◆ Task ◆
Reproduce word for word the lines between those holding "LC Y50R with target P90 and N91." and "Structure prediction before", inclusive, and nothing else from the data below.

◆ Data extract ◆
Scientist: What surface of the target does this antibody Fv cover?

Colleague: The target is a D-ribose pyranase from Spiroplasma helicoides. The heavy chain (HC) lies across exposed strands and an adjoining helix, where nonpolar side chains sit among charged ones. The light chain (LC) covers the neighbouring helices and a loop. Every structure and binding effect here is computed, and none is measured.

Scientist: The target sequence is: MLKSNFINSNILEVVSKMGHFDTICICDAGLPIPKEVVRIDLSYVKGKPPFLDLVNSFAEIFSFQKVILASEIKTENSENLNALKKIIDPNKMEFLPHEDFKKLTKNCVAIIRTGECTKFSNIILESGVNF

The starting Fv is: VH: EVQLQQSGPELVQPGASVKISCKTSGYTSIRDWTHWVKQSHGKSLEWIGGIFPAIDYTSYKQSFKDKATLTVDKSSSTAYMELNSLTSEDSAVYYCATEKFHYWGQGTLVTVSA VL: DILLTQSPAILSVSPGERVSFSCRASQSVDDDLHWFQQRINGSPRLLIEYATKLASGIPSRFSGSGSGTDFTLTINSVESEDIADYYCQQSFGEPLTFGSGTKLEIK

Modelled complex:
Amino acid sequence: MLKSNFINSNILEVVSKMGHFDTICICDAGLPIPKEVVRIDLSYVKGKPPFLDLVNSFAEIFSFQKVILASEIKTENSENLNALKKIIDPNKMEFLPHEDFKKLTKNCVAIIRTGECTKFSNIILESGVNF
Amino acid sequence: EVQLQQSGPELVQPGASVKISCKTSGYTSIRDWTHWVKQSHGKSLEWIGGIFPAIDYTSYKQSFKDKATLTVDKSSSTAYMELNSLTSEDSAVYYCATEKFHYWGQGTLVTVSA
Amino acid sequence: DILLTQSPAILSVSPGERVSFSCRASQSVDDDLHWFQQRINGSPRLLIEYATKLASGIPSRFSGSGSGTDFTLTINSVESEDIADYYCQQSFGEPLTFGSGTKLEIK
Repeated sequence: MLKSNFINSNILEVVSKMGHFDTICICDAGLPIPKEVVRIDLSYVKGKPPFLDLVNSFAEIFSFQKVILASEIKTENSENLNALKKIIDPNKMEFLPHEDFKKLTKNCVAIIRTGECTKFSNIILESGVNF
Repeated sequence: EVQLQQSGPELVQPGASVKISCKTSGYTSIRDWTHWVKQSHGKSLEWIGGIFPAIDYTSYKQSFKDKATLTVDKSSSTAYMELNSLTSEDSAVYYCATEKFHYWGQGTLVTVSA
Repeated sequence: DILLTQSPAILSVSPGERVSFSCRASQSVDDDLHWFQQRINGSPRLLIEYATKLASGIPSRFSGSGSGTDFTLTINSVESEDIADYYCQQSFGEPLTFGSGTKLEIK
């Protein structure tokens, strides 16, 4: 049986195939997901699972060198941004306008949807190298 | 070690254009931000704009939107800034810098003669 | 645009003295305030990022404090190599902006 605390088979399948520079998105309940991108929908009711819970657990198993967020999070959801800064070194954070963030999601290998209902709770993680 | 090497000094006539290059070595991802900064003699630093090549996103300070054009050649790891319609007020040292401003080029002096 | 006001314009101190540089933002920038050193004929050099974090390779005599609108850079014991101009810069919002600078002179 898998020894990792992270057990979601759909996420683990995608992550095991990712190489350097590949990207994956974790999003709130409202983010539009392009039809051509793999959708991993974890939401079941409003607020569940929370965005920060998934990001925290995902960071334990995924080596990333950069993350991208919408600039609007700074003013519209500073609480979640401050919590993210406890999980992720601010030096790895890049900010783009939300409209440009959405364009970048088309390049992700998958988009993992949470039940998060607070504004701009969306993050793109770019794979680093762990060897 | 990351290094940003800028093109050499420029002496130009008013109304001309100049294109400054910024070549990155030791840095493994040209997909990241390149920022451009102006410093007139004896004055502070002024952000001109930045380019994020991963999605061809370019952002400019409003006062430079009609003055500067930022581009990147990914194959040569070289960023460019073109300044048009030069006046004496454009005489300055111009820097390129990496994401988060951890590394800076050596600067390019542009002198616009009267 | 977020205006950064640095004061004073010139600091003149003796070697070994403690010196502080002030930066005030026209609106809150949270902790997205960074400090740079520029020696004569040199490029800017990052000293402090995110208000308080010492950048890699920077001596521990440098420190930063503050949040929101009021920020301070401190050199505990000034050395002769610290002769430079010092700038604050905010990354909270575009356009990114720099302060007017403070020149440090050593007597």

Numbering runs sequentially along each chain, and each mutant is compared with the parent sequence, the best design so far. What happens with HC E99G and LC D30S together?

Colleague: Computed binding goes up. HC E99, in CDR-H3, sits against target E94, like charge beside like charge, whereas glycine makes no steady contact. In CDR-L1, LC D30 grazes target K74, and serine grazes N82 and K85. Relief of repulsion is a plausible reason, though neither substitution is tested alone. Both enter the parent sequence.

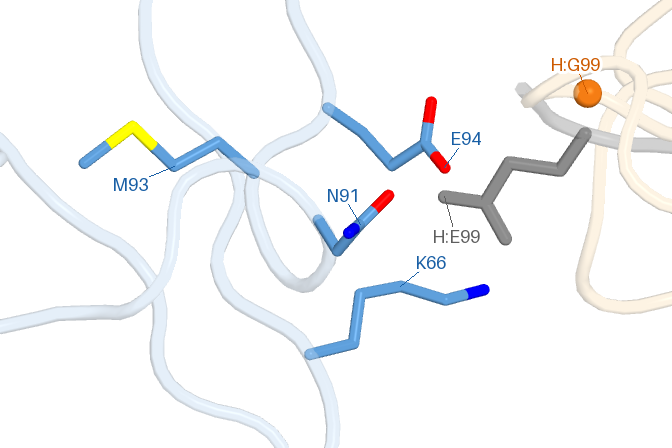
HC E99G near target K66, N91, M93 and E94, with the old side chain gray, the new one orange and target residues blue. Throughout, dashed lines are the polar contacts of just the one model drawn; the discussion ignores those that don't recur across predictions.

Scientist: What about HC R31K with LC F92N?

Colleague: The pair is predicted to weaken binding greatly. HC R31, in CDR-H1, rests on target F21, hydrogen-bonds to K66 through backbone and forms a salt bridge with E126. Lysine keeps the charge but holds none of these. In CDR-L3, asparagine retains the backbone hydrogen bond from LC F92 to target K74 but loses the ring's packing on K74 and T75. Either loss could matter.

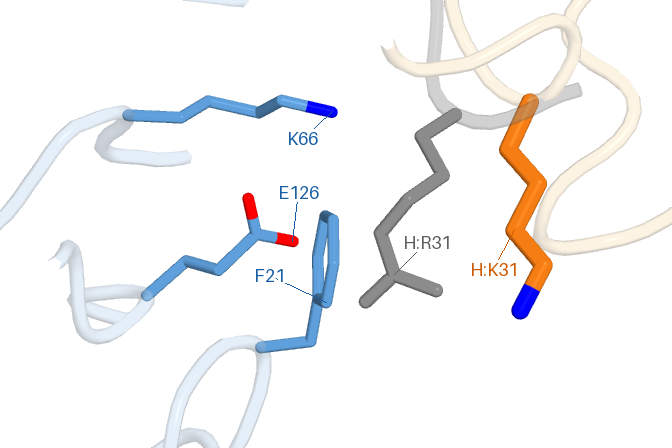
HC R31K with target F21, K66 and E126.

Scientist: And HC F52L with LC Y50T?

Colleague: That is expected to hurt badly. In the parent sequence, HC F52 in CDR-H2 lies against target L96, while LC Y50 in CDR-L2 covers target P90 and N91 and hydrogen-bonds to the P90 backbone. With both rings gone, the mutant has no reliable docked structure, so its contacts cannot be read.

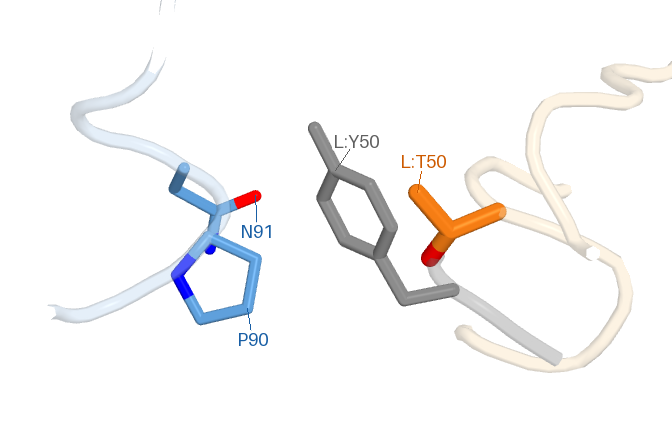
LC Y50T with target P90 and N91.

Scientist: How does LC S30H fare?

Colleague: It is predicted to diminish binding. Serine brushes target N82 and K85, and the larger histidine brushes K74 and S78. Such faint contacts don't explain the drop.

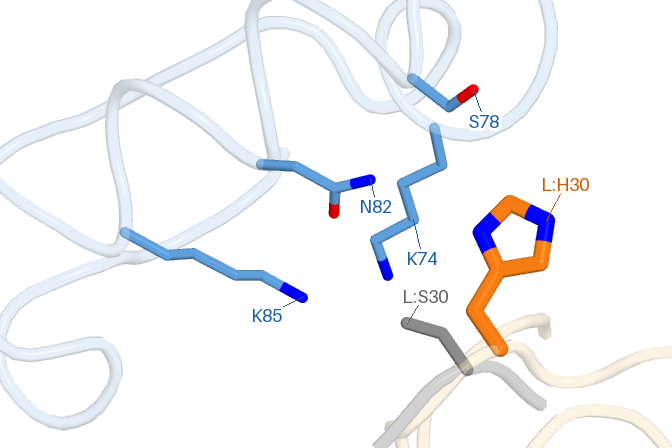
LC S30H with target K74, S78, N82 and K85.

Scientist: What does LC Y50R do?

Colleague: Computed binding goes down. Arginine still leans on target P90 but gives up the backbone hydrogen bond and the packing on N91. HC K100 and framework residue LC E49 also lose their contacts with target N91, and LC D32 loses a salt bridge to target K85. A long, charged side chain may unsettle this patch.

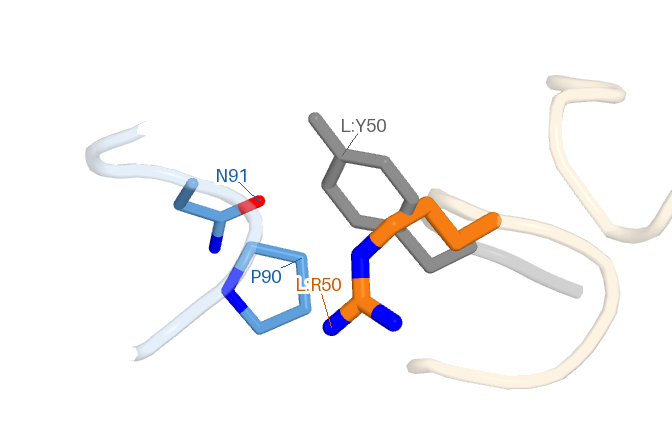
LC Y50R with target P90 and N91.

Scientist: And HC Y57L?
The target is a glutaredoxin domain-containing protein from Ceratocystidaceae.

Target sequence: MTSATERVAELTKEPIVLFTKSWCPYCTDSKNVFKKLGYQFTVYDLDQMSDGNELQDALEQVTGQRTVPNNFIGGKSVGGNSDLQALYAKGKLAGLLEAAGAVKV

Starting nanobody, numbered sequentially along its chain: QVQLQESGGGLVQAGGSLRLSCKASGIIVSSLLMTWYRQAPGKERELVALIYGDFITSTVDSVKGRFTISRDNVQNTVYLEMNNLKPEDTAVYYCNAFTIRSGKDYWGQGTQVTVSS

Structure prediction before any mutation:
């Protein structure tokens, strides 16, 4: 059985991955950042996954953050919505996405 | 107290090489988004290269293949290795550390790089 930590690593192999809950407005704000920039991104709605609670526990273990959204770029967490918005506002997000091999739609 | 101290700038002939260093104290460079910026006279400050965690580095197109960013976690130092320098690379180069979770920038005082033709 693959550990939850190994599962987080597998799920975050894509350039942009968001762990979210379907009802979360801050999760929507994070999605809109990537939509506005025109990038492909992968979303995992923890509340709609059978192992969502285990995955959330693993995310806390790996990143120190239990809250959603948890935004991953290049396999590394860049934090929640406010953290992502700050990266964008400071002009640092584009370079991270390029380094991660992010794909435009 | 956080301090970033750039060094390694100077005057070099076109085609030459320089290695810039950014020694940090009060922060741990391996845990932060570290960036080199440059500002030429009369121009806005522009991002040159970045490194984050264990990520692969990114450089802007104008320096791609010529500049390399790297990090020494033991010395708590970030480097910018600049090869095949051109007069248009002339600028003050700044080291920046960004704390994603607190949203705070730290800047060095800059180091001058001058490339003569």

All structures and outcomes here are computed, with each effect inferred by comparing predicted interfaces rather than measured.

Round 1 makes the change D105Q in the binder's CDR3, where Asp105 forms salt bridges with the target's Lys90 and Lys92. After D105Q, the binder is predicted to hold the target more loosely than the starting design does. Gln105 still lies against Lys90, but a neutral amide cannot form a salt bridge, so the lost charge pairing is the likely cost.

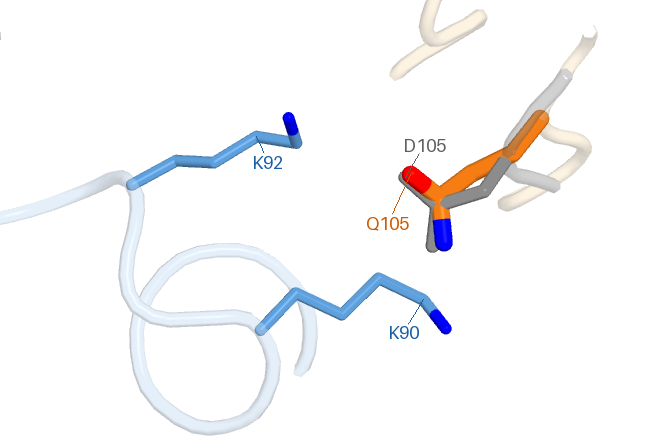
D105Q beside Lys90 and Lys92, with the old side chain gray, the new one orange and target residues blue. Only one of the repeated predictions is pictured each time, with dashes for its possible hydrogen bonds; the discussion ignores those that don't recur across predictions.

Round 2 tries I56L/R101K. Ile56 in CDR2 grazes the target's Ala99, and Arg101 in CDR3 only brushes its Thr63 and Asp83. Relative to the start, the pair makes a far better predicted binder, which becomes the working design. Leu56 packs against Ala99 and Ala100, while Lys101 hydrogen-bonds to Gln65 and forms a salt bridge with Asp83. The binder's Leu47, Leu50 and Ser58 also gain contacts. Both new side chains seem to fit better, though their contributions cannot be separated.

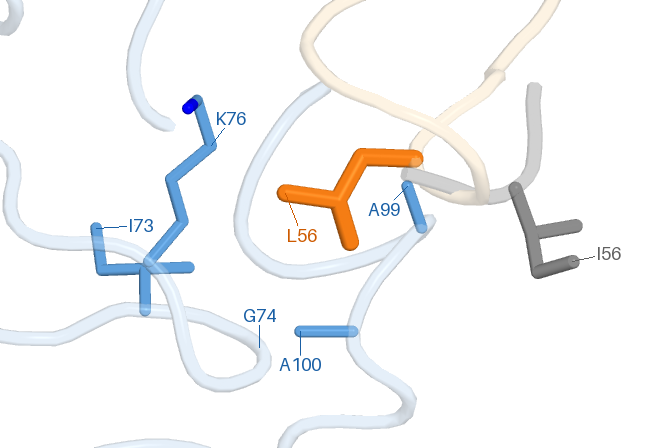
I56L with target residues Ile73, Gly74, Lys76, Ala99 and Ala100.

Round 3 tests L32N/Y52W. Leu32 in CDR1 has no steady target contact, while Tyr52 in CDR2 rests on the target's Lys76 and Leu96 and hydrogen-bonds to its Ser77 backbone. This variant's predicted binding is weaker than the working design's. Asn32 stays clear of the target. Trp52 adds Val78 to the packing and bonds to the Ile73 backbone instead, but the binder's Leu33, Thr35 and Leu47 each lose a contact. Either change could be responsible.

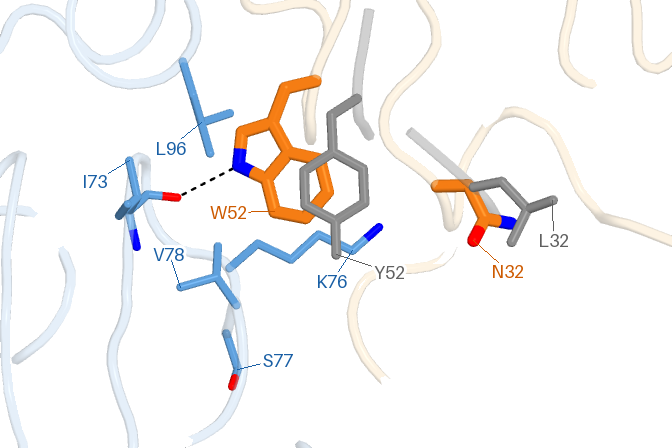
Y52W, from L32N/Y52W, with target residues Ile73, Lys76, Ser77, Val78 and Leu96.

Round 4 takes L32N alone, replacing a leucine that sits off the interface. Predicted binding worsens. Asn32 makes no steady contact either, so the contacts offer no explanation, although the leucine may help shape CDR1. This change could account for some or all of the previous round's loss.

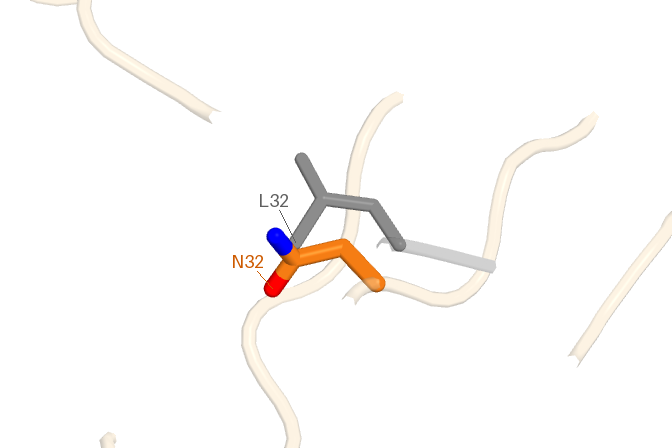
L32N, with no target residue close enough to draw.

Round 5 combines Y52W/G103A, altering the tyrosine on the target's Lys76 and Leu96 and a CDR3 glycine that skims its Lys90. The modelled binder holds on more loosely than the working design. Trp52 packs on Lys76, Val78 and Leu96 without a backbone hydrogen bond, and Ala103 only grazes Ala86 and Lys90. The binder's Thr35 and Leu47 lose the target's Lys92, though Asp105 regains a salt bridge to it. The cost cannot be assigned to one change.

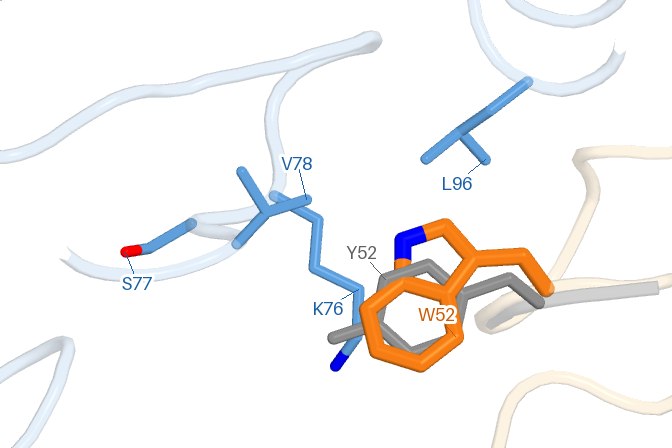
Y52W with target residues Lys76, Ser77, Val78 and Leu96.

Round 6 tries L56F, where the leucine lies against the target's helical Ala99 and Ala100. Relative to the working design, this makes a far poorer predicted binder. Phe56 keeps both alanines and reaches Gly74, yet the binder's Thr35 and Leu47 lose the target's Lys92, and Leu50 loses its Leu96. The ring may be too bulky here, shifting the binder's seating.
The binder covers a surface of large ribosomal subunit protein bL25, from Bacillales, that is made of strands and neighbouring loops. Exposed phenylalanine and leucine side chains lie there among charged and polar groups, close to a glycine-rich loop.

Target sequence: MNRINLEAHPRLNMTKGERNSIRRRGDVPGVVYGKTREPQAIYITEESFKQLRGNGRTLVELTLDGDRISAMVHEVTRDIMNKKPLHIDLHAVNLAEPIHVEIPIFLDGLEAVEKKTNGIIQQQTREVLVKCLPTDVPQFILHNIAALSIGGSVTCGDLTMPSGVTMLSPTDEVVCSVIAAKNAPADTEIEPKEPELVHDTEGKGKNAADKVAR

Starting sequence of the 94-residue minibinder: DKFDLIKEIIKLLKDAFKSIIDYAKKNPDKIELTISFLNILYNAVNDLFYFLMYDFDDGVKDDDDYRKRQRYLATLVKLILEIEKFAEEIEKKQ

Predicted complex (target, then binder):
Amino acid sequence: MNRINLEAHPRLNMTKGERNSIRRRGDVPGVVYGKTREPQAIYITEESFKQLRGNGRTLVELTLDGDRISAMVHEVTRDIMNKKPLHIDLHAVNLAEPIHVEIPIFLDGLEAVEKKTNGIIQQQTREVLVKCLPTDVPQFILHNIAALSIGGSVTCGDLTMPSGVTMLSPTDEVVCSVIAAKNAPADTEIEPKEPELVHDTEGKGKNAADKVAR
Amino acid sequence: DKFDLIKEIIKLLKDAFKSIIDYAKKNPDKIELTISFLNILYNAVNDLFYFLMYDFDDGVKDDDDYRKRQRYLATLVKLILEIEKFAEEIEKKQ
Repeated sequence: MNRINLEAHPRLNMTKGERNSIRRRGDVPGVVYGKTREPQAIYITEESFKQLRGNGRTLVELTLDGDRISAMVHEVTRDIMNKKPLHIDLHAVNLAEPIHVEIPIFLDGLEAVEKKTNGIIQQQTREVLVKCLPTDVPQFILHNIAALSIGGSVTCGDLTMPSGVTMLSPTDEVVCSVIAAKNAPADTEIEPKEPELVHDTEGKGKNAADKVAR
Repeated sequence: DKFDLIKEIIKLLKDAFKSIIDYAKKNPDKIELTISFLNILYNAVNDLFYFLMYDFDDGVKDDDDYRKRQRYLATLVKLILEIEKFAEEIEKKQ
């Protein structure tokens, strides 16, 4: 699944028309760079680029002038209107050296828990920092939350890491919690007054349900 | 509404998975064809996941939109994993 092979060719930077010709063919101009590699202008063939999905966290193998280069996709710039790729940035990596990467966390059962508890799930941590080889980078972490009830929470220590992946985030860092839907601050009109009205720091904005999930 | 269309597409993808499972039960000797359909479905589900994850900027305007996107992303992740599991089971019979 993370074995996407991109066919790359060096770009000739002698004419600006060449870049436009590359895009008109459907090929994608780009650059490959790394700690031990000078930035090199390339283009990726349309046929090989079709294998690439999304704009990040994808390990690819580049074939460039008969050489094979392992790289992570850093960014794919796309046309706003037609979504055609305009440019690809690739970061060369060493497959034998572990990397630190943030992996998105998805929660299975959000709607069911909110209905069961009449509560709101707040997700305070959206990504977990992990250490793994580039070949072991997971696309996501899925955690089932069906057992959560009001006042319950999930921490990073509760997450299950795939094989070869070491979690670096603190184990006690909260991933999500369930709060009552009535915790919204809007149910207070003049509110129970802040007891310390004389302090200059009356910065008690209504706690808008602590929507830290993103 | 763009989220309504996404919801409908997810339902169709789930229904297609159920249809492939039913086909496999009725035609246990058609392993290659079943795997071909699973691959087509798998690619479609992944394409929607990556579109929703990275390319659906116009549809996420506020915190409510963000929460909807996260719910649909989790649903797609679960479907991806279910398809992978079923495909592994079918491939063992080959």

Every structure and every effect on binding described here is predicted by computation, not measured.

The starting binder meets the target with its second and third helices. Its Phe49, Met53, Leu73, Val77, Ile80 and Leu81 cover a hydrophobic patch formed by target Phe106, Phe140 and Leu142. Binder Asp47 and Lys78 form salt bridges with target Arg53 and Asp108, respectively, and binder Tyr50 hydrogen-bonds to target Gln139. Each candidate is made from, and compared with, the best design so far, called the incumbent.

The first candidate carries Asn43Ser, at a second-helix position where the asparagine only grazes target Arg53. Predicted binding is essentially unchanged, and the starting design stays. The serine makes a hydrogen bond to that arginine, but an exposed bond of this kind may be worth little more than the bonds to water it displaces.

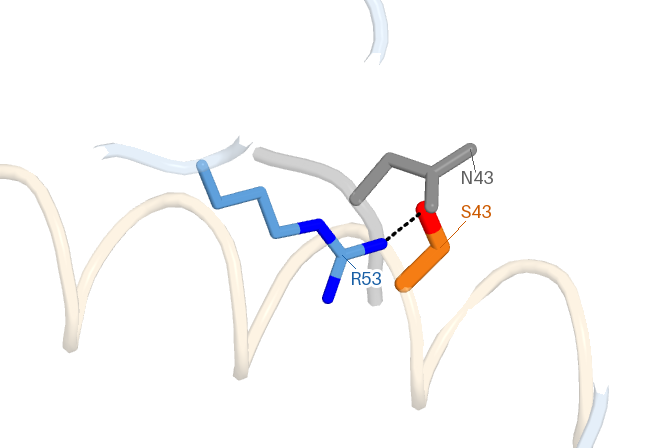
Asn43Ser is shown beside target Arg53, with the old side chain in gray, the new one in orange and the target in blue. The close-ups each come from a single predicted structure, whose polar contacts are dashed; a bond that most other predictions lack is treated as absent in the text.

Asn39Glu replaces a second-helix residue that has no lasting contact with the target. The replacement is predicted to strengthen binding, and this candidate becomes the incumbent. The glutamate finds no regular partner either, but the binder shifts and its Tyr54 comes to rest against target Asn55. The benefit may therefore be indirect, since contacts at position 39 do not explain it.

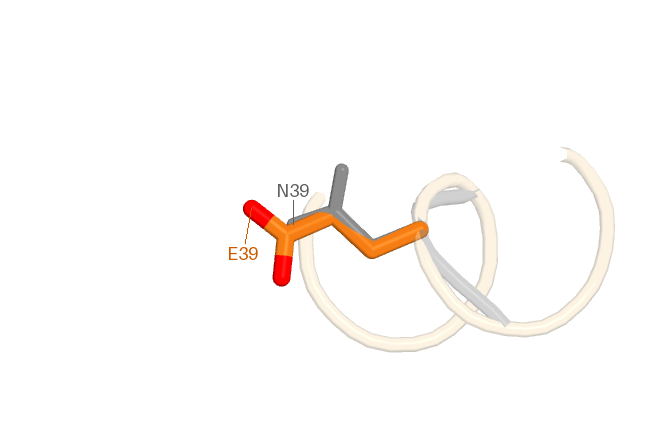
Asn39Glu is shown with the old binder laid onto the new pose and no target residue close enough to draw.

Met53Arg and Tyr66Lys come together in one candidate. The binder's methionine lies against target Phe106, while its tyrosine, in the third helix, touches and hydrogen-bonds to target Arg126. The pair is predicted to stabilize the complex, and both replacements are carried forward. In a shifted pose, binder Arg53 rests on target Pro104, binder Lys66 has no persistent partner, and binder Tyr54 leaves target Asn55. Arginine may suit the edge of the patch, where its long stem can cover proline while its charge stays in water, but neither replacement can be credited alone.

◆ Solved problem ◆
LC Y50R with target P90 and N91.

Scientist: And HC Y57L?
The target is a glutaredoxin domain-containing protein from Ceratocystidaceae.

Target sequence: MTSATERVAELTKEPIVLFTKSWCPYCTDSKNVFKKLGYQFTVYDLDQMSDGNELQDALEQVTGQRTVPNNFIGGKSVGGNSDLQALYAKGKLAGLLEAAGAVKV

Starting nanobody, numbered sequentially along its chain: QVQLQESGGGLVQAGGSLRLSCKASGIIVSSLLMTWYRQAPGKERELVALIYGDFITSTVDSVKGRFTISRDNVQNTVYLEMNNLKPEDTAVYYCNAFTIRSGKDYWGQGTQVTVSS

Structure prediction before any mutation:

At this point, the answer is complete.